§ **PROVIDED RECORDS**:
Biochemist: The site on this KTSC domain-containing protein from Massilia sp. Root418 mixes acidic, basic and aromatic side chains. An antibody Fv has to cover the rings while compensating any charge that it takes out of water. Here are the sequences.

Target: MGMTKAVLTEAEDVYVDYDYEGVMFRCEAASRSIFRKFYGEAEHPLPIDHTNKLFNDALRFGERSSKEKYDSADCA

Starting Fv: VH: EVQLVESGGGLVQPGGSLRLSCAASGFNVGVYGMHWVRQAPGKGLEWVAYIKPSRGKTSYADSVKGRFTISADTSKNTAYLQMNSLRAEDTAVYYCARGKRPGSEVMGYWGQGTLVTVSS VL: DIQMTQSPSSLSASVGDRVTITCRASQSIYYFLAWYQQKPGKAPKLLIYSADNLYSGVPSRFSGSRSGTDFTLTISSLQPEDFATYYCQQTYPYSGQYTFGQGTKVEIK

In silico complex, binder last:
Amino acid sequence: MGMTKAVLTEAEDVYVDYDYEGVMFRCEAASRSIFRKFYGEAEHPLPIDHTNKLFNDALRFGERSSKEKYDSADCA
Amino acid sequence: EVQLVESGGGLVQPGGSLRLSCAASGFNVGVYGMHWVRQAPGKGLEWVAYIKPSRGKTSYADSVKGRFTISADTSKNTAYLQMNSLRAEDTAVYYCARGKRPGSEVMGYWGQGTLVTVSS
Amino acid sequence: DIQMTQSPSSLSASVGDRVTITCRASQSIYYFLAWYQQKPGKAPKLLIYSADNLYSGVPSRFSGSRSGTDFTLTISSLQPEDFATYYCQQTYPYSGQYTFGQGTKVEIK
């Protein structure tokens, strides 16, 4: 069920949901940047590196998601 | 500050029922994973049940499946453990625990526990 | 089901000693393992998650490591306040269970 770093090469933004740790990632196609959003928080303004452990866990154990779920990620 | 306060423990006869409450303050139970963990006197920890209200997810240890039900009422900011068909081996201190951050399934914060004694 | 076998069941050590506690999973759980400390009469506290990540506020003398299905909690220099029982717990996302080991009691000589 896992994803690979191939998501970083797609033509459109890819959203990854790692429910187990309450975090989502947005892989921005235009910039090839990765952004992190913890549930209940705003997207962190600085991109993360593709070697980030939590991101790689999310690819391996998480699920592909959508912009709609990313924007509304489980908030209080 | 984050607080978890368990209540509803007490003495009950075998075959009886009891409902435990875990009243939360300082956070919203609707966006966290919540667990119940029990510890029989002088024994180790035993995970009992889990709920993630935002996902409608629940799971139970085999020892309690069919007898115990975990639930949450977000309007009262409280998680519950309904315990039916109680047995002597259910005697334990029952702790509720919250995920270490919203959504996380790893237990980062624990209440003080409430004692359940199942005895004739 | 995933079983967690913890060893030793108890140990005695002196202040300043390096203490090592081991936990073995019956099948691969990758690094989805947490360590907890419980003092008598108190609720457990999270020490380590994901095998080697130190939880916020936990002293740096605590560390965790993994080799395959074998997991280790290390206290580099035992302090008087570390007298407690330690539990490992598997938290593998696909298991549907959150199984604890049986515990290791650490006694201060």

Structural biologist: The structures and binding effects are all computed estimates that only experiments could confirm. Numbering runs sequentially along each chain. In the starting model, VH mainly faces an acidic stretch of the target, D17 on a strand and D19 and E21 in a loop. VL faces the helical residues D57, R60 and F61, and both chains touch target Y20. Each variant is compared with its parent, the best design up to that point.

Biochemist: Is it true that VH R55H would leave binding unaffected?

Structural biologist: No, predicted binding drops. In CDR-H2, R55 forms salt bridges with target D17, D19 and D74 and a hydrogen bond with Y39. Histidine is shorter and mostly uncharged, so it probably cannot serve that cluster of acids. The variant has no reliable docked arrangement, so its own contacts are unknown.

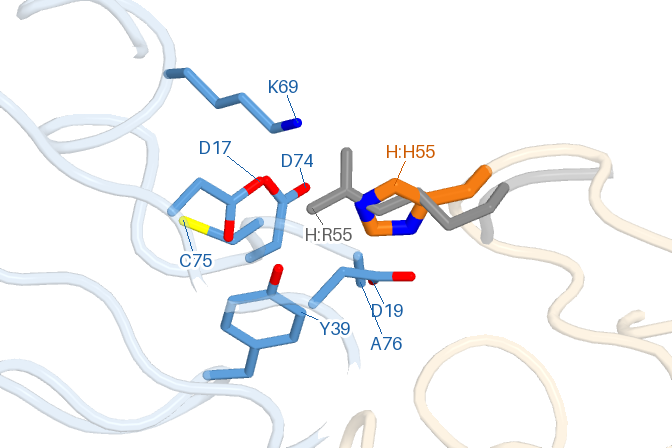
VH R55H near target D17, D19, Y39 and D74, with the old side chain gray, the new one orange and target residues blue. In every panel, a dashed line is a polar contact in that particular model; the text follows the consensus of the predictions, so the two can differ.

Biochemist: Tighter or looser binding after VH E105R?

§ **ACTIVITY**: Please filter the data down to the lines containing the word "chains".

§ **SOLUTION FOR THIS EXERCISE**:
Biochemist: The site on this KTSC domain-containing protein from Massilia sp. Root418 mixes acidic, basic and aromatic side chains. An antibody Fv has to cover the rings while compensating any charge that it takes out of water. Here are the sequences.
Structural biologist: The structures and binding effects are all computed estimates that only experiments could confirm. Numbering runs sequentially along each chain. In the starting model, VH mainly faces an acidic stretch of the target, D17 on a strand and D19 and E21 in a loop. VL faces the helical residues D57, R60 and F61, and both chains touch target Y20. Each variant is compared with its parent, the best design up to that point.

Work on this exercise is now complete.